The Cures Act-amended FD&C Act excludes from the definition of “device” software functions intended for:
- Healthcare facility administrative support
- Healthy lifestyle maintenance (unrelated to disease prevention or treatment)
- Serving as electronic patient records, so long as the function is not intended to interpret or analyze them for the purpose of condition diagnosis, cure, mitigation or treatment
- Transferring, storing, converting formats or displaying clinical laboratory test or other device data or results
“Because the provision only excludes certain software functions from the device definition, the regulatory status of device hardware remains unchanged,” noted the rule.
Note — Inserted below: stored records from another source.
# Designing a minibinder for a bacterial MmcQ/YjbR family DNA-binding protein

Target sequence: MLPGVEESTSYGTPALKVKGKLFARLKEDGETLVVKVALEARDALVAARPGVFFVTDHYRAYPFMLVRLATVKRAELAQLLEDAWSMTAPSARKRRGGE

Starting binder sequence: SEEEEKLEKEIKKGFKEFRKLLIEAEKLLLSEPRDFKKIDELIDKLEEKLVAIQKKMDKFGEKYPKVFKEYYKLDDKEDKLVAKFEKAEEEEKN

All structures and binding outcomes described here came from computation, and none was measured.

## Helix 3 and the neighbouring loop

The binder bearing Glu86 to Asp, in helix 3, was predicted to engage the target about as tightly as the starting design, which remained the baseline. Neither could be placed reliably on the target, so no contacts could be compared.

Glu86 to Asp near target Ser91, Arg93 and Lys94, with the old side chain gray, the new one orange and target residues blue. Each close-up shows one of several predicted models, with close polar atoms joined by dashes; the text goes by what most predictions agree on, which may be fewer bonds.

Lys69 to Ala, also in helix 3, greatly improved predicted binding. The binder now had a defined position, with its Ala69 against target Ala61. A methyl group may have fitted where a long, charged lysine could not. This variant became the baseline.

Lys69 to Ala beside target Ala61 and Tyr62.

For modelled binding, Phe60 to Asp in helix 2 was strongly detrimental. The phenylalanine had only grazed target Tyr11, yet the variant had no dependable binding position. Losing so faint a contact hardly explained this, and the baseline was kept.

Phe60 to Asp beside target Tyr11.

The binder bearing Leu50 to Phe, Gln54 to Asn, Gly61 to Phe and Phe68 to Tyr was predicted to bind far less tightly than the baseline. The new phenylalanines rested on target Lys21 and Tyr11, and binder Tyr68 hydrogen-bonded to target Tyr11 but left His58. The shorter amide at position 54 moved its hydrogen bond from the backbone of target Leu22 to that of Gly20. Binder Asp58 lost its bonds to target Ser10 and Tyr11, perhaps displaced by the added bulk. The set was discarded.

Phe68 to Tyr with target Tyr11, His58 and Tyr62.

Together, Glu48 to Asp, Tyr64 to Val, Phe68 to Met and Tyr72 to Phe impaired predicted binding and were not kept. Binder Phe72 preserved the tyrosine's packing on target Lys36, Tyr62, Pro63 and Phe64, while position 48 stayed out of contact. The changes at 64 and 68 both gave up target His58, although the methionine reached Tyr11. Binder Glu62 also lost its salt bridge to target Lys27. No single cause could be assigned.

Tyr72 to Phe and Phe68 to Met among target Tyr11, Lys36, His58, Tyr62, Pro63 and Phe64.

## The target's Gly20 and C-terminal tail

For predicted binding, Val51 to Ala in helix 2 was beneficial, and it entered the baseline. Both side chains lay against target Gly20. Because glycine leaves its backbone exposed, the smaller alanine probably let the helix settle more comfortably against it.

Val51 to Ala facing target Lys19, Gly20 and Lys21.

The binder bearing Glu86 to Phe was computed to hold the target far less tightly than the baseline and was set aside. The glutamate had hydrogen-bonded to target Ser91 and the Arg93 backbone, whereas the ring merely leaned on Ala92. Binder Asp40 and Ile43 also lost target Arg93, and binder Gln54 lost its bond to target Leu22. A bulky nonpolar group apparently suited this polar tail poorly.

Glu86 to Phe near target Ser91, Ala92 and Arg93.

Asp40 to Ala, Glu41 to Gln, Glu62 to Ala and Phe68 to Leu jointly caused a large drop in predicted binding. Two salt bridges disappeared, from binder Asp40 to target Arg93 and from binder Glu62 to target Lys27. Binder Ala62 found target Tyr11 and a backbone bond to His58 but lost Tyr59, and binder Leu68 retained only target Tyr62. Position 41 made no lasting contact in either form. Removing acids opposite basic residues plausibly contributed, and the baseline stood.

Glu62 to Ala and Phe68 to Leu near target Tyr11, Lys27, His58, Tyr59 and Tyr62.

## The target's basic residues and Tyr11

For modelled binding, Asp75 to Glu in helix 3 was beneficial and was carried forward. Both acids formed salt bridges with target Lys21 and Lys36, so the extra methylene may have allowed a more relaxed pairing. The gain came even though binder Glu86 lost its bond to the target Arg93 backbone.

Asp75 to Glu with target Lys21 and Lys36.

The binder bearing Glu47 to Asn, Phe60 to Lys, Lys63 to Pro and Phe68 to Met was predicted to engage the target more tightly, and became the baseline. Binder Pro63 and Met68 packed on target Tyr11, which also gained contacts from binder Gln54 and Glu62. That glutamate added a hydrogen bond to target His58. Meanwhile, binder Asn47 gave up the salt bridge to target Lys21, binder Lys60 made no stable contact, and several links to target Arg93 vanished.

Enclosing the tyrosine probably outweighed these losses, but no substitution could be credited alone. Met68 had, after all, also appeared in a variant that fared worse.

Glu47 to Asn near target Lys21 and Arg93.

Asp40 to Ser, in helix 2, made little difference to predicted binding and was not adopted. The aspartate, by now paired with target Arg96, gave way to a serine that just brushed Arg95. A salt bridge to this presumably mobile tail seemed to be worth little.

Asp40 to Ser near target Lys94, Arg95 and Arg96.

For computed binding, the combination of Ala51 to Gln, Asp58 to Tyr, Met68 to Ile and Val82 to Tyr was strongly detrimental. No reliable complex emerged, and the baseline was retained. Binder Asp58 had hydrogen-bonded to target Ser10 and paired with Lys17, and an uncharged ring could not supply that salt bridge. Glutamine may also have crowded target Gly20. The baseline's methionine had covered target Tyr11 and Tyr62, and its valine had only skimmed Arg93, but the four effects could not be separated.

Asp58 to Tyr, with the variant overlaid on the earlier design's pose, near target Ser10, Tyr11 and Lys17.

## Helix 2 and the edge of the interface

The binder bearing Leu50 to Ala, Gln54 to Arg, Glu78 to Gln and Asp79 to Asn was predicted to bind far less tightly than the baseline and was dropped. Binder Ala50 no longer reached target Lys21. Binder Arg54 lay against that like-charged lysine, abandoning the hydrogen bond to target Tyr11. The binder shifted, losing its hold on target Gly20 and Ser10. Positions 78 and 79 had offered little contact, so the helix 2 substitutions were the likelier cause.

The eight updated classification regulations include those concerning calculator/data processing modules for clinical use; medical device data systems; medical image storage devices; and medical image communications devices; as well as continuous glucose monitor secondary displays; automated indirect immunofluorescence microscope and software-assisted systems; Picture Archiving and Communications Systems; and home uterine activity monitors.
The FDA makes an exclusion for software functions if they are reasonably likely to have serious adverse health consequences. In addition, devices with multiple functions may contain excluded software.
The rule follows a document posted on the Federal Register this past week by the FDA and the U.S. Department of Health and Human Services that withdrew a proposal by the Trump administration to exempt 84 medical devices from premarket review.
“Upon review, HHS and FDA have determined that the proposed exemptions in the January 15, 2021, Notice were published without adequate scientific support, that the Notice contained errors and ambiguities, and that the Notice is otherwise flawed, as described below,” wrote acting FDA Commissioner Janet Woodcock and HHS Secretary Xavier Becerra in the document.
THE LARGER TREND
The provisions in the Cures Act concerning software and the FDA had caused confusion following the law’s passage, with health IT groups asking the agency to make it clear how it would regulate applications it still considers devices.
Much of that confusion focused on clinical decision support software; the FDA has released several guidance documents over the years intending to provide clarity on which products are still subject to enforcement.
ON THE RECORD
“In this action, FDA is amending eight classification regulations so that the regulations conform to the medical software provisions of the Cures Act and reflect FDA’s current statutory authority,” explained the agency.